With increased capacity comes greater expectation. 

With greater expectation comes greater pressure. 

Just writing these words feels like an increasing weight sitting on my chest. It’s like the container of our lives has been opened up, recalibrated for maximum load and yet, we push and push to add more.

I did what most people my age did; I crammed more in. Within the next few years, we would add two children to our family and I would take on a separate, nearly full-time, volunteer ministry position at our church while still climbing the career ladder.

My mental grip on numbers started to wane as soon as I started to use the contacts app on my first iPhone. By now I have not only started to retrain my brain, I’ve increased the amount of info that I need constant, immediate access to. My ability to remember dates started to decline rather quickly as well. Soon I was dependent upon my calendar to tell me what to do and when.

I bet you’re thinking, “what’s the point of all of this? I need to use a calendar because we’ve got more to remember than we have capacity?” Yes, but that’s not all of it.
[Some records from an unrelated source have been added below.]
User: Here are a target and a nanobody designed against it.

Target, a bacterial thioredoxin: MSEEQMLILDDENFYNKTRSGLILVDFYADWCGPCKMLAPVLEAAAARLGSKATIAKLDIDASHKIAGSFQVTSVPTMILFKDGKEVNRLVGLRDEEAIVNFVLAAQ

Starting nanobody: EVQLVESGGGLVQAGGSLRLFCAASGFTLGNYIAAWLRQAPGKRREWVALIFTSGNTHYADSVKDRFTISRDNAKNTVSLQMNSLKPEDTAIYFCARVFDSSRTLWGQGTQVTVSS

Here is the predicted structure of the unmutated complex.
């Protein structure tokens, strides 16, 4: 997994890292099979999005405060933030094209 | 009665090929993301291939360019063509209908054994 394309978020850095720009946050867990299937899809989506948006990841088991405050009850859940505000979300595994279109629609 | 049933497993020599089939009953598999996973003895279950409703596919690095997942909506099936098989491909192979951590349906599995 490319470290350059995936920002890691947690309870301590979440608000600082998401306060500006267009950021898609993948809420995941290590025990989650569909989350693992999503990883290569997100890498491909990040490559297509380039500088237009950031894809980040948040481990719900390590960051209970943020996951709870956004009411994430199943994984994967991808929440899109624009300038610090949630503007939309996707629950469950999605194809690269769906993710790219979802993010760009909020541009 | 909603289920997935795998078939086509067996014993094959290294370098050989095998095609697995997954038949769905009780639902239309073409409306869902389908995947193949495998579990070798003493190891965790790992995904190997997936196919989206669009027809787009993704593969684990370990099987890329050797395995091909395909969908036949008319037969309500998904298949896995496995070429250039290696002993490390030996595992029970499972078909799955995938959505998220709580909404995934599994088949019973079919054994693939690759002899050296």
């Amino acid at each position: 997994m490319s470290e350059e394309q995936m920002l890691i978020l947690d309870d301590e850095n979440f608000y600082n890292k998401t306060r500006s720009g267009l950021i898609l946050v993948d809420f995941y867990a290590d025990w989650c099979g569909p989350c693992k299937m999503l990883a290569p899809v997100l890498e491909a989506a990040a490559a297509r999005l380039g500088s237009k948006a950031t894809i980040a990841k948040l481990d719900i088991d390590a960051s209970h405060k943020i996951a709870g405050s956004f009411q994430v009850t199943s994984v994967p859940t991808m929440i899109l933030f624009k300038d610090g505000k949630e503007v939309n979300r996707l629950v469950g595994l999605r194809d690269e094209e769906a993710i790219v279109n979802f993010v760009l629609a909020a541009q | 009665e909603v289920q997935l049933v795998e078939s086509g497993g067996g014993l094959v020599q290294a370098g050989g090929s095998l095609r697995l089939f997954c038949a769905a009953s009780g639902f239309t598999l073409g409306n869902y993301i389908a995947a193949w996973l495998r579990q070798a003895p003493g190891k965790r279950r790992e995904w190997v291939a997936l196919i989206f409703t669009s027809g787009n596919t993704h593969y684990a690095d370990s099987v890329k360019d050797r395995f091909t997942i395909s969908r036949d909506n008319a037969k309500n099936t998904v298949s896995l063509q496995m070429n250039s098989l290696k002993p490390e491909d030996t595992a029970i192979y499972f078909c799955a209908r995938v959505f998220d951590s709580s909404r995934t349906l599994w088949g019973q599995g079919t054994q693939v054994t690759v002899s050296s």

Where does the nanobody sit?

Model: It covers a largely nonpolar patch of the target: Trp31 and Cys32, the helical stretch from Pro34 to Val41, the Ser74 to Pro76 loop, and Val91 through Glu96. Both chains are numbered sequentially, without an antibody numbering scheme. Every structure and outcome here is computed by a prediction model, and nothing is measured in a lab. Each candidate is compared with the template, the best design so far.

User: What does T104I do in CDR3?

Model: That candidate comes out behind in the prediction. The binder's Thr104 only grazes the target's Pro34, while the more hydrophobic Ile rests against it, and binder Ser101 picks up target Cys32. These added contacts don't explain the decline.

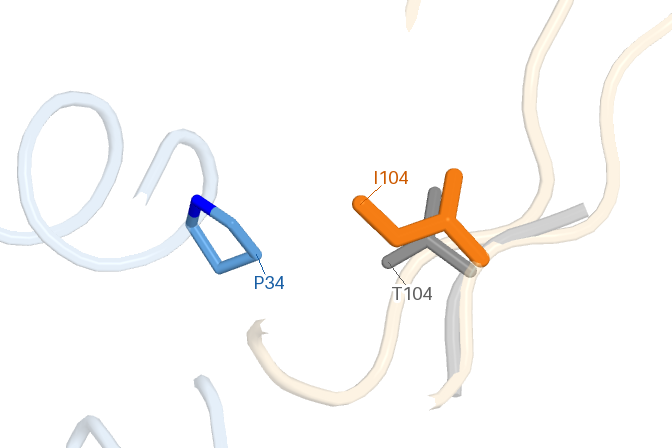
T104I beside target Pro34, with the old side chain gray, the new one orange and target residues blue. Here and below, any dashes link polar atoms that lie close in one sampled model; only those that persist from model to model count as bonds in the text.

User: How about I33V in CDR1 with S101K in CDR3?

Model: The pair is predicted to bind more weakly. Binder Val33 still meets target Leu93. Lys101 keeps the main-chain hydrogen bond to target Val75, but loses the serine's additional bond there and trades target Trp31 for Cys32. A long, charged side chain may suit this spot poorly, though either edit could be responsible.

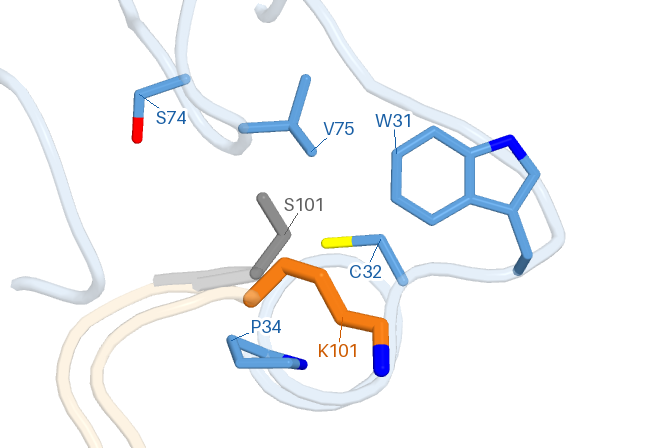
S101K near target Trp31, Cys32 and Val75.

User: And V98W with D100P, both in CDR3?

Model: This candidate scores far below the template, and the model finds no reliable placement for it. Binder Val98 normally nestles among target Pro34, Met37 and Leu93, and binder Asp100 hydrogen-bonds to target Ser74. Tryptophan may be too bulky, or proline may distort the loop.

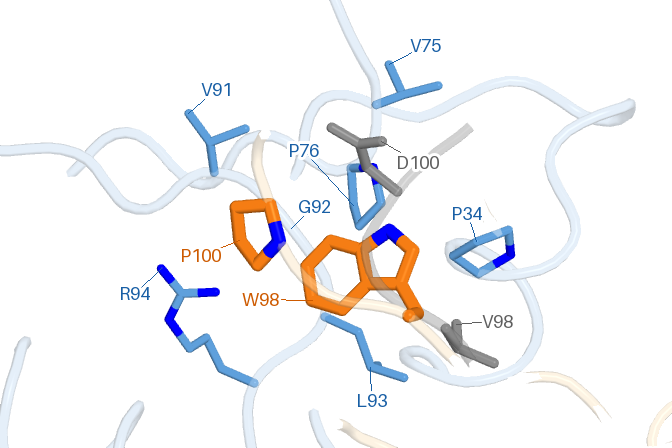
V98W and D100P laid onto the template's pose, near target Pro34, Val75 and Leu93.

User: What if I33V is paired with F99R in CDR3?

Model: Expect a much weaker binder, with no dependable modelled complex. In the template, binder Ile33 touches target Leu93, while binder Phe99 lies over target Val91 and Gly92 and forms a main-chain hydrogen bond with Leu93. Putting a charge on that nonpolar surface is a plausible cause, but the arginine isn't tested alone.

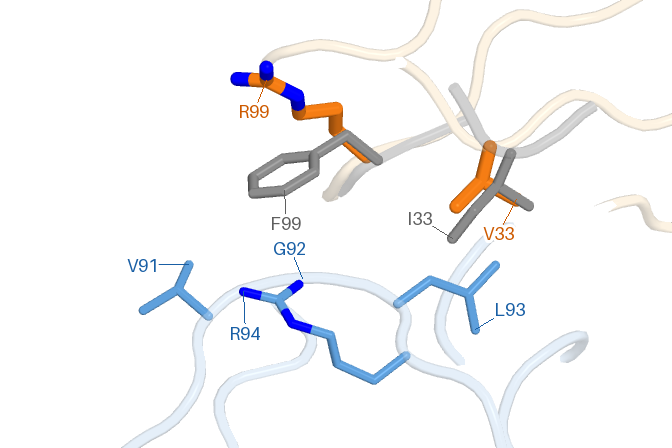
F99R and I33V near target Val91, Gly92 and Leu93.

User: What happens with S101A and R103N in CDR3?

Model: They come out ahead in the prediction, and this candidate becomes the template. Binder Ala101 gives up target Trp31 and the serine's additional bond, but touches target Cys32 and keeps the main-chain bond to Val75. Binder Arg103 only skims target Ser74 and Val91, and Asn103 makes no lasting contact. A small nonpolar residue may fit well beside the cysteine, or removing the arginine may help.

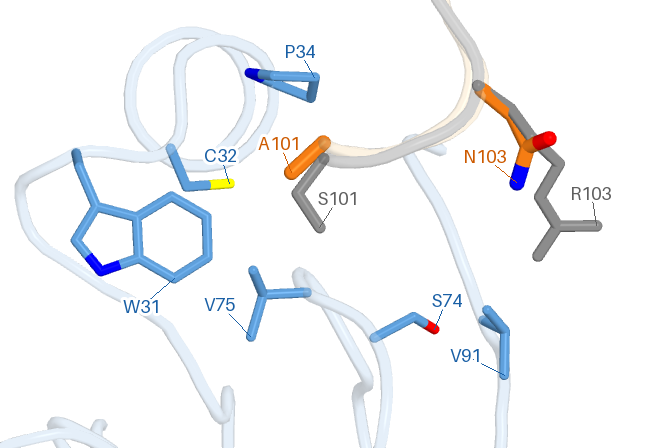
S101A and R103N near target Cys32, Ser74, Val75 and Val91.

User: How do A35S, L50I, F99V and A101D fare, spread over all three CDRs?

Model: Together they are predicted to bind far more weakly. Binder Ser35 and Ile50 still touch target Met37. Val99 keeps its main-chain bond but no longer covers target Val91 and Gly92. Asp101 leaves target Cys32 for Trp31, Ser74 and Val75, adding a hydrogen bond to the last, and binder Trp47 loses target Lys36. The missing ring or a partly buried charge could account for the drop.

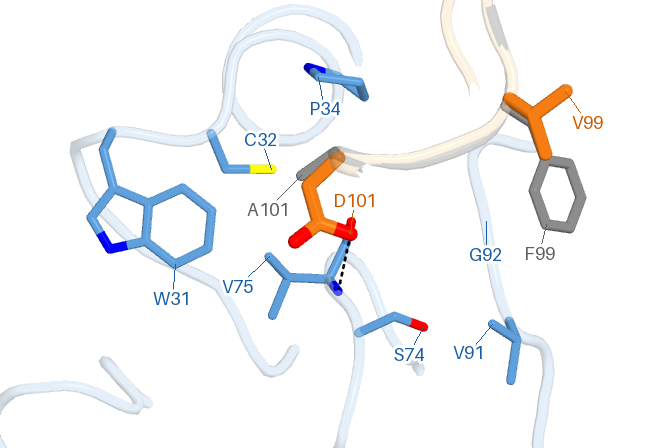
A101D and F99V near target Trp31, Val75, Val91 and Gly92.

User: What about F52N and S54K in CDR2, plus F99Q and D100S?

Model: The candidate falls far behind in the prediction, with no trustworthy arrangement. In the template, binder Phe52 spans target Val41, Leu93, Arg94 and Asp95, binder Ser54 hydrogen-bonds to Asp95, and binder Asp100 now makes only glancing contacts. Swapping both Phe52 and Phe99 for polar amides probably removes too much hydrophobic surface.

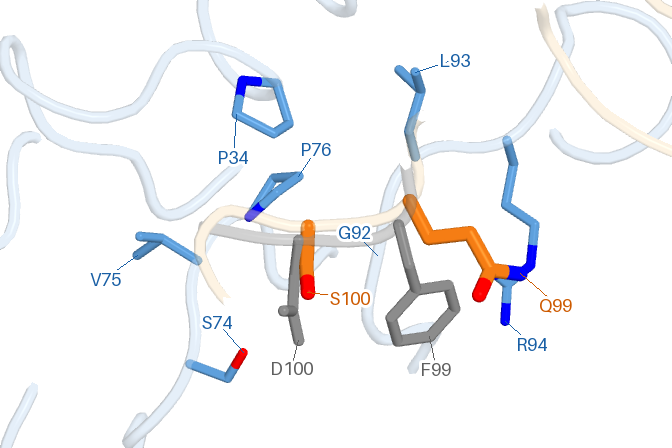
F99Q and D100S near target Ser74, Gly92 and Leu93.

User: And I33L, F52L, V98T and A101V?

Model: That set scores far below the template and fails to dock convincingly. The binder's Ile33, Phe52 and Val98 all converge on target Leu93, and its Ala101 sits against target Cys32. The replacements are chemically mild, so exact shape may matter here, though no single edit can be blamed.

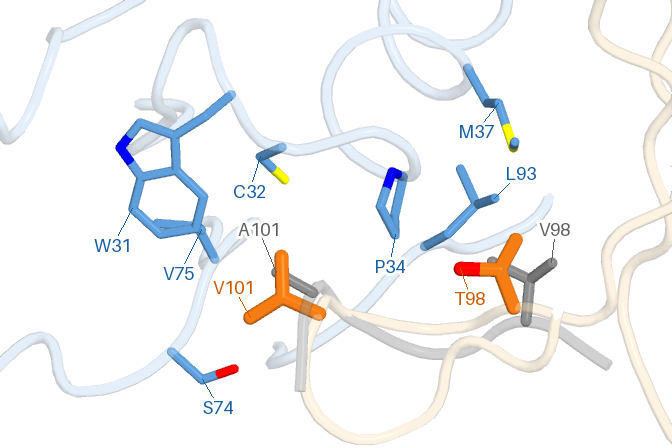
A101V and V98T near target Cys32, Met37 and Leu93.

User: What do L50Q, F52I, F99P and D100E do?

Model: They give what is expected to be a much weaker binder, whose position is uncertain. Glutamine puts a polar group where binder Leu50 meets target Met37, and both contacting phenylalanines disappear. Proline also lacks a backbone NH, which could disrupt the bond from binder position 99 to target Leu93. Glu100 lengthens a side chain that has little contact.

Some years back, my wife and I attended Financial Peace University. If you’re not familiar with it, this is an incredible curriculum to help people learn how to handle their finances successfully. One of the primary foundations of this course is the “budget.” Dirty word, I know. The greater purpose of the budget is to empower and enable you to decide where your money goes, not to restrict you. The power comes through your decision in telling your money where to go, rather than your money telling you. It’s about control.

This same concept is why you need to use a digital calendar tool. Your mental acuity to retain all of the information isn’t what’s up for debate. The question really is “what do you want to spend your time doing?” As the great John Maxwell would say, “If you fail to plan, you plan to fail.”
Your calendar is your budget for time. Your calendar is where you make a plan for how you will spend that time.

This is crucial! Time is the most valuable commodity in all of creation. Resources are renewable. Time, as we understand it, is finite and most definitely not renewable. You owe it to you, your family, and your dreams to make a plan for your time. Technology makes it easy to fill and, even overfill your life, but technology will never fulfill you. This will only come when you take charge of your time budget; your calendar.

So take control and make a plan! Using the technological tools offered this day in age can make it simple to do, but you still have to choose to do it.